Czasami tak jest, że zostają nam w lodówce takie resztki, których żal nam wyrzucić, ale nie za bardzo wiemy co z nimi zrobić. Potrzebowałam jakiś czas temu jogurt grecki do sosu, według przepisu powinnam zużyć 500 g tymczasem wystarczyło tylko 200 g i tak oto zostałam z 300 gramami jogurtu, który do niczego mi nie pasował. Do jednego było go za dużo, a do drugiego za mało. Wiedziałam, że lada chwila jogurt może się zepsuć ponieważ stał już kilka dni, więc robiłam dziś deser dosłownie z tego co było pod ręką. Jogurt wymieszałam z masą krówkową, dodałam do tego pokruszoną chałwę i odrobinę herbatników. Ponoć wyszło nie najgorzej, ale mogłam dorzucić jeszcze jakiś owoców i byłaby rewelacja ( taka opinię wydał mój mąż). W tym momencie pożałowałam, że zjedliśmy we wtorek wszystkie nasze ostatnie, świeże maliny. Maliny z naszej ekologicznej plantacji (o której pisałam tutaj) jakoś nie zauważyły, że już prawie połowa listopada i dalej owocują 🙂 Na zdjęciach widzicie nie cały, ale ostatni już w tym roku zbiór, ponieważ krzaki jednoroczne musieliśmy już ścinać. Mam nadzieję, że za rok będzie ich jeszcze więcej 🙂
Składniki na 3 porcje:
– ok. 300 g jogurtu greckiego
– 6-8 łyżeczek masy krówkowej
– 9 herbatników
– ok. 50 g chałwy
Jogurt wymieszałam dokładnie z masą krówkową. Herbatniki połamałam, a chałwę pokruszyłam 🙂 i to by było na tyle, jeżeli chodzi o przygotowania.

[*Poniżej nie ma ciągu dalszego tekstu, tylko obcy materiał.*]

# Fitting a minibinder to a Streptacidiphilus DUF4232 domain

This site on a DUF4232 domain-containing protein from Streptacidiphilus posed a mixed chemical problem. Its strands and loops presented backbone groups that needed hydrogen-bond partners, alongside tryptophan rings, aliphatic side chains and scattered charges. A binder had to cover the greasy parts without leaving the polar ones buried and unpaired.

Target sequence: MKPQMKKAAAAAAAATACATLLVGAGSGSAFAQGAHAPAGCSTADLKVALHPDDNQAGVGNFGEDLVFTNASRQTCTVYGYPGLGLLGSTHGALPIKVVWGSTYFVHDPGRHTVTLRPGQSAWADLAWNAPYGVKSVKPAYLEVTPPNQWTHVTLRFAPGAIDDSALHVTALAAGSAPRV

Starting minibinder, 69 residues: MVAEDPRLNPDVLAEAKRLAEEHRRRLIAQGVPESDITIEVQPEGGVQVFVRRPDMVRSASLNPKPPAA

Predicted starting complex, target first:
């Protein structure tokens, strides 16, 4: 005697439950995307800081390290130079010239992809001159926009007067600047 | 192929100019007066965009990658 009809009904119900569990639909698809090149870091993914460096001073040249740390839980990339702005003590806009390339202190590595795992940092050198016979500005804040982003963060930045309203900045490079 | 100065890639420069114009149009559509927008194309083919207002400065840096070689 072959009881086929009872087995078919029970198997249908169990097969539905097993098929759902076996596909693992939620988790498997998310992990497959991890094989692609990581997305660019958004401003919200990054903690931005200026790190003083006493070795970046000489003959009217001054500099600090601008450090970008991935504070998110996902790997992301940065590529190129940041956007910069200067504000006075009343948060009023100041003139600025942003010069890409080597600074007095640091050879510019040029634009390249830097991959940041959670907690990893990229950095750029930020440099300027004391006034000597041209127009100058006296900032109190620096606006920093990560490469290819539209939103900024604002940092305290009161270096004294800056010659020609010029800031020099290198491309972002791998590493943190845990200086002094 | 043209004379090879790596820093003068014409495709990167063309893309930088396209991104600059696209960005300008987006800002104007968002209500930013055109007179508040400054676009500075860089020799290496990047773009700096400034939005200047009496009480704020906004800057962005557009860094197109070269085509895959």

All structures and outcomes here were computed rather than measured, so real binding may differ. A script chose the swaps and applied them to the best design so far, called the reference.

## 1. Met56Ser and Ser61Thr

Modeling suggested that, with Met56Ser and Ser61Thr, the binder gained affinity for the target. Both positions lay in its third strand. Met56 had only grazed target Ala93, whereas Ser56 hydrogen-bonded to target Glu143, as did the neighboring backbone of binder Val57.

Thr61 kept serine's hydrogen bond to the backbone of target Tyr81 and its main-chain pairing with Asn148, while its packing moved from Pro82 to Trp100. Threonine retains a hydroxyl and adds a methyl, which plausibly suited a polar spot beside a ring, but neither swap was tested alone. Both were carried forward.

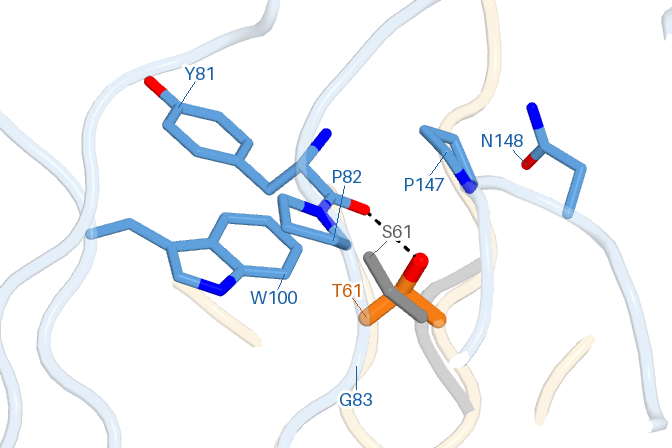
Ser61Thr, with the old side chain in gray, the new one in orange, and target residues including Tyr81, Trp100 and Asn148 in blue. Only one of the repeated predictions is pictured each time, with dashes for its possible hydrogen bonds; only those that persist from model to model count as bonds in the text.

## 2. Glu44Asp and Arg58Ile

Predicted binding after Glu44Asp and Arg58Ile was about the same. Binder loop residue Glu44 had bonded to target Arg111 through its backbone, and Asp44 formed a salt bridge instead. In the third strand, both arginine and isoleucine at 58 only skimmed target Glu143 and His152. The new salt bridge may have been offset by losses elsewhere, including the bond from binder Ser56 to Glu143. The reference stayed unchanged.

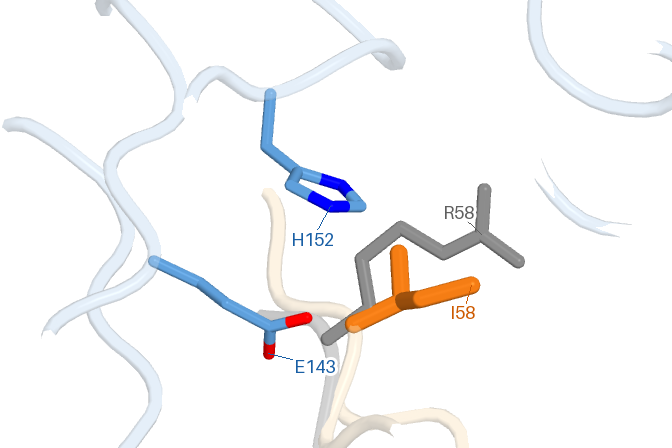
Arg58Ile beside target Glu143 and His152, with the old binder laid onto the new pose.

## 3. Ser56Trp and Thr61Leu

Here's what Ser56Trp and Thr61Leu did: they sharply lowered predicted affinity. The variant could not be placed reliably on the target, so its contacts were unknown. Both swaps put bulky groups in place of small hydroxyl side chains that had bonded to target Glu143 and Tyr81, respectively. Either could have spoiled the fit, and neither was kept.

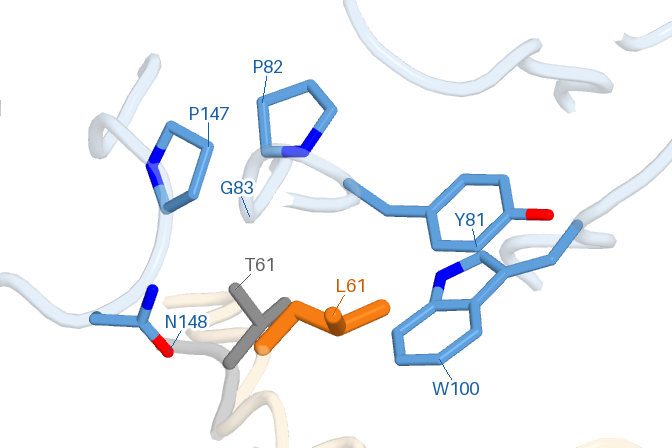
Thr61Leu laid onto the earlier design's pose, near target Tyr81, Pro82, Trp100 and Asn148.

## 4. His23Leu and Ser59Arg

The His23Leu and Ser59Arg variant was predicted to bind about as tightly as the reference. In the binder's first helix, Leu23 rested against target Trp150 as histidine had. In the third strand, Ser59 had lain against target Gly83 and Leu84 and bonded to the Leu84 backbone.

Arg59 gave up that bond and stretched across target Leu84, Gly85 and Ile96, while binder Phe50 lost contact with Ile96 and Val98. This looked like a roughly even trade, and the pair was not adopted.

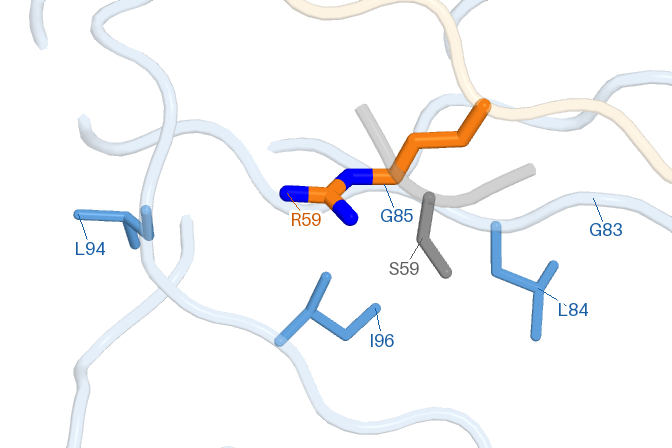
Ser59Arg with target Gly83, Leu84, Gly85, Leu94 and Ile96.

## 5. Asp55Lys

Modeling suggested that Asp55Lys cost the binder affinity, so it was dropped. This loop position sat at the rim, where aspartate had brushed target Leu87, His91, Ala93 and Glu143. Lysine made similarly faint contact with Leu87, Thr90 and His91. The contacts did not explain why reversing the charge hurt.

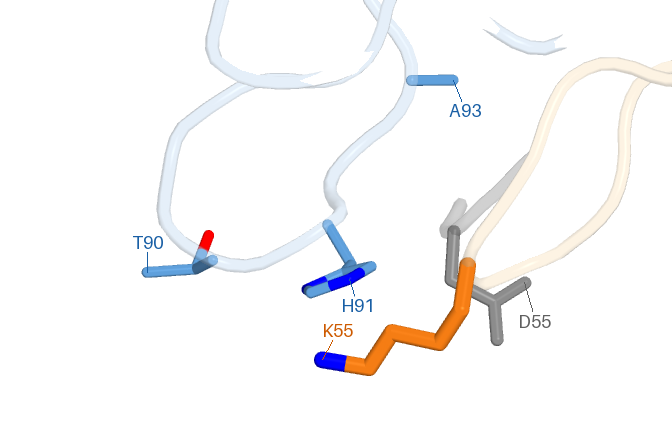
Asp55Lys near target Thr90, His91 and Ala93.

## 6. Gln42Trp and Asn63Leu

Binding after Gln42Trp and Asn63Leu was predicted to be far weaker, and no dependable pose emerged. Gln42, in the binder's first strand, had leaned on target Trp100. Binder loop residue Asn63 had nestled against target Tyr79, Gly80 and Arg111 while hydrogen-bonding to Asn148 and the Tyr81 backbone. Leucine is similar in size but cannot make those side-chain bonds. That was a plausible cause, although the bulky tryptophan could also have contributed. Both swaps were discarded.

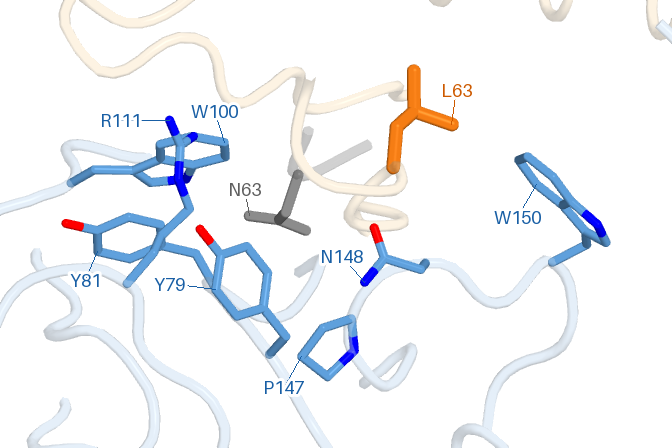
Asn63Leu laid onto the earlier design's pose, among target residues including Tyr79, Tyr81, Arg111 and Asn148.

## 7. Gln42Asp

Do każdej szklanki dałam na dno po jednym połamanym herbatniku i odrobinie chałwy, a następnie zalałam je masą jogurtowo-krówkową. Warstwy jeszcze raz powtórzyłam. Na końcu ułożyłam jeszcze raz warstwę suchą czyli herbatniki z chałwą. Deser schłodziłam w lodówce.
Jedna porcja to 370 kcal.
Smacznego!!!
2 komentarze
gin
10 listopada 2016 at 16:48Pysznie słodziutki deser 🙂
A malin zazdroszczę, szczególnie w listopadzie 🙂
domowacukierniaewy.blox.pl
14 listopada 2016 at 23:26Fajny deserek, zjadłoby się 🙂 Mmm, maliny, pyszne!